A LIMERICK publican used his experience as a rugby player to crash tackle a man who burst into his crowded bar and threatened him with what turned out to be a toy gun.

Publican ‘rugby tackled’ man with plastic toy gun

Donal Mulcahy, who owns Rashers bar in Upper Gerald Griffin Street, told a District Court hearing that he feared for his life and that his hands and legs were shaking as Kieran Dunne pointed what appeared to be a real gun at him.

He said he grabbed a baseball bat and chased Dunne out the door, catching up with him as he was about to get up on his push bike to make a getaway.

“He still had the gun and I rugby tackled him on the ground after he dropped his guard to get up on the bike. I am fast and played rugby all my life.”

He said it was only then he realised the gun Dunne was carrying was plastic.

Dunne, of 5 Colbert Park, Janesboro, Limerick, admitted kicking the door of the pub open and that he had a toy gun in his hand.

He claimed that after chasing him, Mulcahy hit him 10 or 12 times with the baton and he went to the regional hospital. Dunne denied he had a hoodie pulled over his head.

Mulcahy said that when Dunne burst into the bar pointing what appeared to be a real gun at him, he instinctively grabbed a baseball bat to protect himself, his staff and his customers.
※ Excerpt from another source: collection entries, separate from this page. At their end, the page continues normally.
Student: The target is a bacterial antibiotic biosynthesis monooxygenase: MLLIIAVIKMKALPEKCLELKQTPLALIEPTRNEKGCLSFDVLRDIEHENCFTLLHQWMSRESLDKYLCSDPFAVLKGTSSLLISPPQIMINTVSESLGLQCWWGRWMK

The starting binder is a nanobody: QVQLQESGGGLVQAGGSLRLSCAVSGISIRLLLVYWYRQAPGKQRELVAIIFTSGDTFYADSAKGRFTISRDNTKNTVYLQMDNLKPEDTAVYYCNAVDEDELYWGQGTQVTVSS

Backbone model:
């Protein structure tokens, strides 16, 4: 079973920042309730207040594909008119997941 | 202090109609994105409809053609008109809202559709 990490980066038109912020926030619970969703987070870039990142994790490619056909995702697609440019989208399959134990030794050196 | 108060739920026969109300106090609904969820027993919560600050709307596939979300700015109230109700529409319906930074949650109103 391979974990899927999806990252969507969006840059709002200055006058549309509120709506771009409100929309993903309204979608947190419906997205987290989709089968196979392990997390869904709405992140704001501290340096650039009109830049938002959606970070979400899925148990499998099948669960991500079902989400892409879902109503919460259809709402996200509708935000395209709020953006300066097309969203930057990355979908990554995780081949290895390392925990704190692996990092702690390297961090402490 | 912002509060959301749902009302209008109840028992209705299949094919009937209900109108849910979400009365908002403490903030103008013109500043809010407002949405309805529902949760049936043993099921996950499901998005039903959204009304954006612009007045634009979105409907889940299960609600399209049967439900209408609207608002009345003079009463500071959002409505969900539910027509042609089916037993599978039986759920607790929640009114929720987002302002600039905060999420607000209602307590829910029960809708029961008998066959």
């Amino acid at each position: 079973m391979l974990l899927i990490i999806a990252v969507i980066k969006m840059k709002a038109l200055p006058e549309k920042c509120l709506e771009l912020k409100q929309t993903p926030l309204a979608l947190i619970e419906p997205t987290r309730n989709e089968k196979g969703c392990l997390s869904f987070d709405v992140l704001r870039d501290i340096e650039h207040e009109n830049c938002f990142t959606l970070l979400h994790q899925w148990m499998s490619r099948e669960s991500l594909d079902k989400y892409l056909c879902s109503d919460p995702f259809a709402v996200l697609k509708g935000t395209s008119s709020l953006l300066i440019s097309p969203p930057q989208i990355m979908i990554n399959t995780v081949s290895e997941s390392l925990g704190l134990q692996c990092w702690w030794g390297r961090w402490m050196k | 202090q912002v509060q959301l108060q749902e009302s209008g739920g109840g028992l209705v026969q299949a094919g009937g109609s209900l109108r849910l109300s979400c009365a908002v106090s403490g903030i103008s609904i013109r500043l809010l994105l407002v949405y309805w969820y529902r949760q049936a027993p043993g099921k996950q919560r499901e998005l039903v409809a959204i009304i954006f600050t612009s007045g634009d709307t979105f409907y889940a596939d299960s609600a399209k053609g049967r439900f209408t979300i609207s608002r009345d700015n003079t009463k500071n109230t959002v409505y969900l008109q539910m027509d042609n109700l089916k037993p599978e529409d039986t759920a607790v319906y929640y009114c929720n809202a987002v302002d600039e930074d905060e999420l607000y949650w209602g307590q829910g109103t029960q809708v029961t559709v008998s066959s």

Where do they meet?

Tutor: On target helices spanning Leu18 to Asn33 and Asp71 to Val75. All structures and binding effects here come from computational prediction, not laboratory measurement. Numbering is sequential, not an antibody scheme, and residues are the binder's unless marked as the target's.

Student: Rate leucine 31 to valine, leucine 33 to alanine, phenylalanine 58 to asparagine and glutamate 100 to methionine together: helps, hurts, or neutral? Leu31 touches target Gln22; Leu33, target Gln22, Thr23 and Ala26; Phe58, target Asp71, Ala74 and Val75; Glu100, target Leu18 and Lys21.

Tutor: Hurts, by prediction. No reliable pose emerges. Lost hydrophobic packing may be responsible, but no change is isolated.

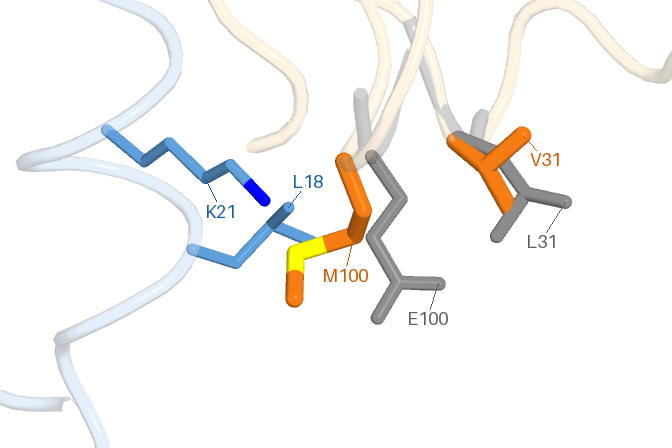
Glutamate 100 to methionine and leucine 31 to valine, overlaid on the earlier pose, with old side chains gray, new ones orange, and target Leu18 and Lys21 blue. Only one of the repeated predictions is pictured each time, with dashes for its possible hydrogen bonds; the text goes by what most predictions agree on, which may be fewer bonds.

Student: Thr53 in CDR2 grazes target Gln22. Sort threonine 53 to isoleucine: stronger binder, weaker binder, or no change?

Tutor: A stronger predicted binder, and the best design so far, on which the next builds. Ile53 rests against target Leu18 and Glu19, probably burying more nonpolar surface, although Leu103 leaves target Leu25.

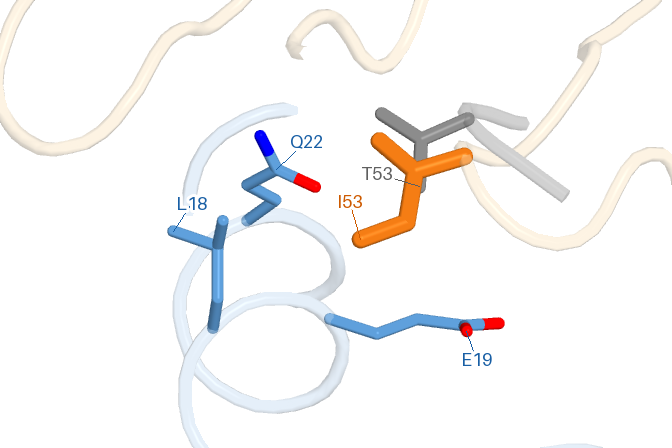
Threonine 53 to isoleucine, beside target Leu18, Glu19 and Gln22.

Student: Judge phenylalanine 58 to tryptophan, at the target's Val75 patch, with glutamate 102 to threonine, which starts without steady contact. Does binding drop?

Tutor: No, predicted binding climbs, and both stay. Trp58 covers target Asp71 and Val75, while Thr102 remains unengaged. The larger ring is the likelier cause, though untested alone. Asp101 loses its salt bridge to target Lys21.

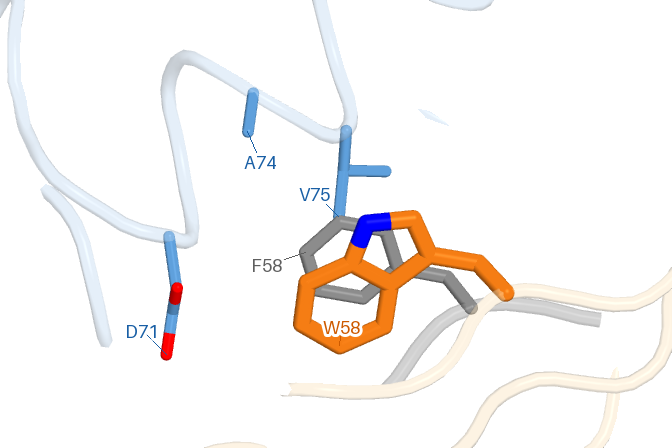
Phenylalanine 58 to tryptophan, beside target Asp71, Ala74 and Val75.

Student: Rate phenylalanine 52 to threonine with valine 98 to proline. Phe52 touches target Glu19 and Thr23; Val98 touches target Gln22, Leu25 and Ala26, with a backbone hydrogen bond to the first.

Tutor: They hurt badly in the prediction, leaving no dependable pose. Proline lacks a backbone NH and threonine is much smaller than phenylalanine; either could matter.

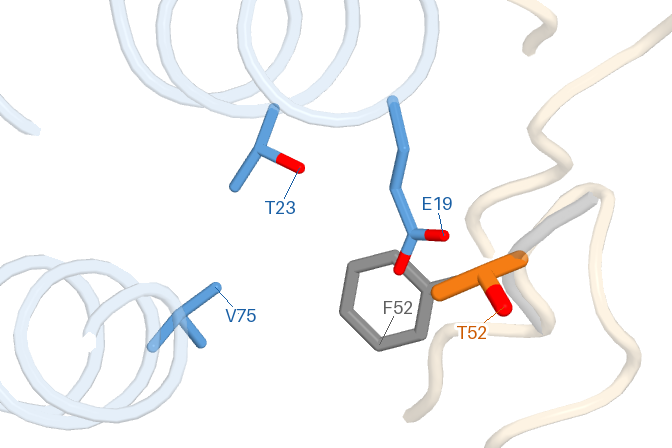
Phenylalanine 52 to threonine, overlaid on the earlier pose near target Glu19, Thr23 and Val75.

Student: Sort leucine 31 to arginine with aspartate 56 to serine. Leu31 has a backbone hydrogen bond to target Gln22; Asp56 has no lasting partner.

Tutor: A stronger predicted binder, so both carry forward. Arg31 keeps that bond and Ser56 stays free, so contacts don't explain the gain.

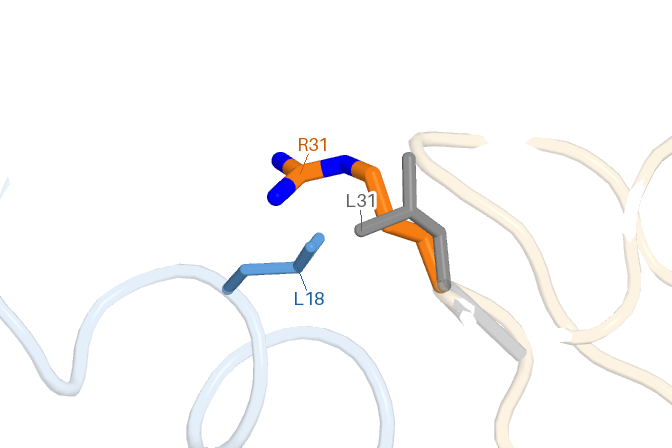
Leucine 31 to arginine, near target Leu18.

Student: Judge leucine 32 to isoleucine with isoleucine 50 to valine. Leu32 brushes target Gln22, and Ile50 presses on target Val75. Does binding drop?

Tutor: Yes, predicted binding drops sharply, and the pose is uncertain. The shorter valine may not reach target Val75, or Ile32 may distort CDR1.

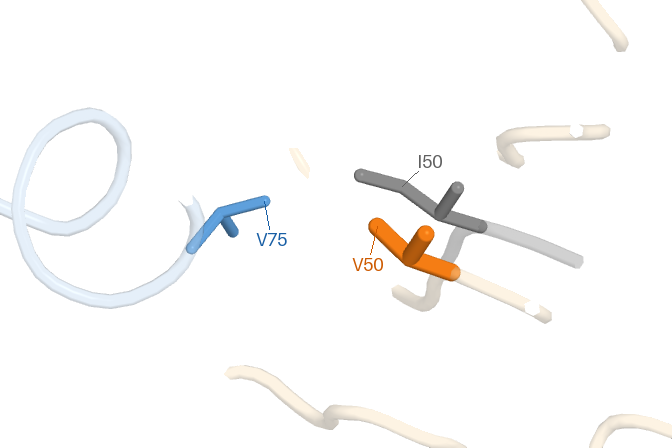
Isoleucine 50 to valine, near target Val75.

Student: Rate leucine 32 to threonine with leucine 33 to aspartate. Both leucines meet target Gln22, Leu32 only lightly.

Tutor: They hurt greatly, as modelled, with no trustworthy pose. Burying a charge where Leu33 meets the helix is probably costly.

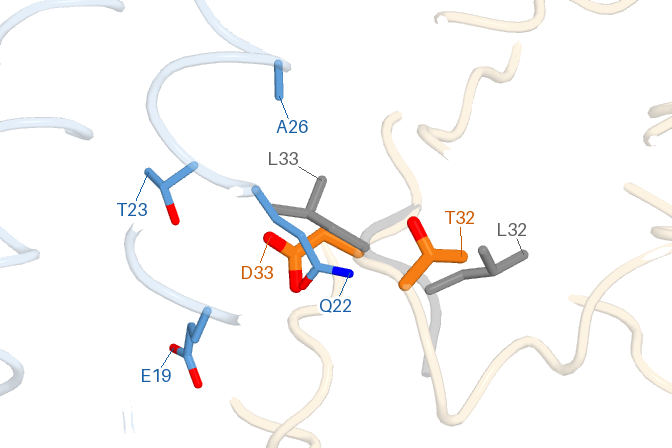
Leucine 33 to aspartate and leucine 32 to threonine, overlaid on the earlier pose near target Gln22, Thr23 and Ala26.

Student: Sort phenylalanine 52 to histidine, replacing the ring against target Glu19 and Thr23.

“I was afraid for my life,” he said.

Mr Mulcahy denied hitting Dunne with the bat. He said: “If I hit him three or four times with the bat it would have killed him. I did not touch him with it. I am not that type of person.”

Garda Micheal O’Gorman said he went to the scene having been told there was an incident with a firearm. He said that after a period searching, he came upon Dunne in another street and he had a cut on his head. An ambulance took Dunne to hospital.

Garda O’Gorman said they were unable to get a medical report on Dunne from the hospital.

Dunne was charged with using threatening and abusive behaviour in the bar and Mulcahy was charged with assaulting Dunne.

Judge Tom O’Donnell said that for Dunne to walk into a bar even with a toy gun was an act of absolute and utter madness.

He said Mulcahy’s action of taking a wooden bat and chasing Dunne out was an act of madness as well.

He dismissed both charges against the two men, saying the case had not been proved in either instance beyond reasonable doubt.